◆ **RECORDED INFORMATION**:

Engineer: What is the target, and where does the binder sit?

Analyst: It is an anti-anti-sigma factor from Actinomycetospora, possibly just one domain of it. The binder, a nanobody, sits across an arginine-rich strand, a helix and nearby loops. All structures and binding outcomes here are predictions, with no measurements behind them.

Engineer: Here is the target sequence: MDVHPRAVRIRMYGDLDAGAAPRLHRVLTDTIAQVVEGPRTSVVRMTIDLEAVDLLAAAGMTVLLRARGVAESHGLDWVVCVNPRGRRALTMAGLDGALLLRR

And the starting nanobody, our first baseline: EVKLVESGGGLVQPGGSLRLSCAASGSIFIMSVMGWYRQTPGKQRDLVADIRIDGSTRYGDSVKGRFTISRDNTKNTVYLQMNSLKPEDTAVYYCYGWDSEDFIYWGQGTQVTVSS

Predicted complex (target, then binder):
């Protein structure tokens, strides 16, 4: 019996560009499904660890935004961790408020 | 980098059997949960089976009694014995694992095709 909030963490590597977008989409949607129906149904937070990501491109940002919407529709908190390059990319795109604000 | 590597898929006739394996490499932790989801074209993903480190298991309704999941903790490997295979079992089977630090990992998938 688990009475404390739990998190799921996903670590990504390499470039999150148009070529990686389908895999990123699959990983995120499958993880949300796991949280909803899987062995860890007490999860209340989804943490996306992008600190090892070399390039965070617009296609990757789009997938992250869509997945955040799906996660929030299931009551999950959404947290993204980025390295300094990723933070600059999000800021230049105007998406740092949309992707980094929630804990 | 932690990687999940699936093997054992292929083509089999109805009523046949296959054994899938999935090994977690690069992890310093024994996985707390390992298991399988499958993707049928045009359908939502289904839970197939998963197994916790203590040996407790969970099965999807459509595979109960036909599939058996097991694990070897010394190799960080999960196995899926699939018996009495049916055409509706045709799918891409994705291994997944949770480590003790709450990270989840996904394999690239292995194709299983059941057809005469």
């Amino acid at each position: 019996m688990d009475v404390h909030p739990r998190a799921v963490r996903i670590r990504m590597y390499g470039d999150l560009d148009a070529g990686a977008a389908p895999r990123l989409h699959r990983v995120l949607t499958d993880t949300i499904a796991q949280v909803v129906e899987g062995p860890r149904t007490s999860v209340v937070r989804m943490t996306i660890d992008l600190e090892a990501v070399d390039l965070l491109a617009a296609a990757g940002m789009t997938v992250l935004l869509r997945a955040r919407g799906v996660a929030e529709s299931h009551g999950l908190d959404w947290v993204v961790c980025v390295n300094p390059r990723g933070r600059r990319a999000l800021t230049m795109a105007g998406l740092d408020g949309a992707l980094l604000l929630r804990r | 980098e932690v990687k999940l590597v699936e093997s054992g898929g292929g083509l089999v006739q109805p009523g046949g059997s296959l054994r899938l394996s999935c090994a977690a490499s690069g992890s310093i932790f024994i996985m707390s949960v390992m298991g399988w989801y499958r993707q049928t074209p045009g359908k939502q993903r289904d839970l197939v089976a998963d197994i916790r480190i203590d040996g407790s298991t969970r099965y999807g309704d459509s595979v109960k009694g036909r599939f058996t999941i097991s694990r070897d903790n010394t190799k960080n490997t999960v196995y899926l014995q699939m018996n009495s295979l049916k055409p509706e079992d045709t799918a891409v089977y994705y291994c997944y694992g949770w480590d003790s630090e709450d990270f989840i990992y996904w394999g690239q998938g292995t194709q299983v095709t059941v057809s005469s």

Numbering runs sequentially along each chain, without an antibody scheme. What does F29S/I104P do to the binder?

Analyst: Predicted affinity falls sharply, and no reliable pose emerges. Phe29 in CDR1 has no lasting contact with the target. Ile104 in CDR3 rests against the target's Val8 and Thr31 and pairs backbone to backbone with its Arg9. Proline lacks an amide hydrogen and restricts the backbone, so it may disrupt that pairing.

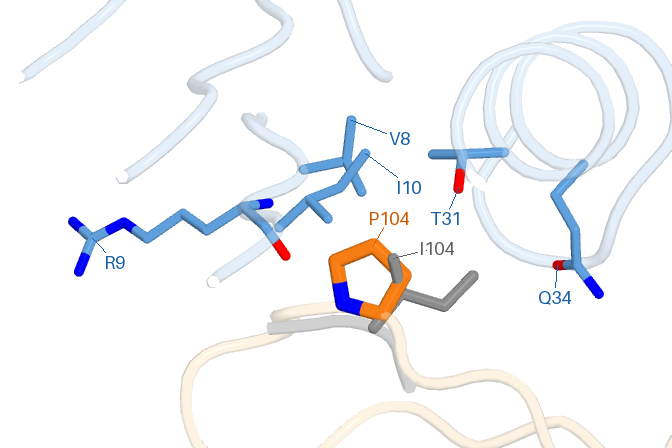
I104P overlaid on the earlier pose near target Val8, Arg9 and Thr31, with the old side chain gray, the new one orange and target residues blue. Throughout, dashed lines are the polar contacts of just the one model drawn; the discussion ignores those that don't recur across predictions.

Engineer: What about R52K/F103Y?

◆ **REQUIREMENT**: The word is "Engineer". Copy every line above where it appears.

◆ **COMPLETED TASK**:
Engineer: What is the target, and where does the binder sit?
Engineer: Here is the target sequence: MDVHPRAVRIRMYGDLDAGAAPRLHRVLTDTIAQVVEGPRTSVVRMTIDLEAVDLLAAAGMTVLLRARGVAESHGLDWVVCVNPRGRRALTMAGLDGALLLRR
Engineer: What about R52K/F103Y?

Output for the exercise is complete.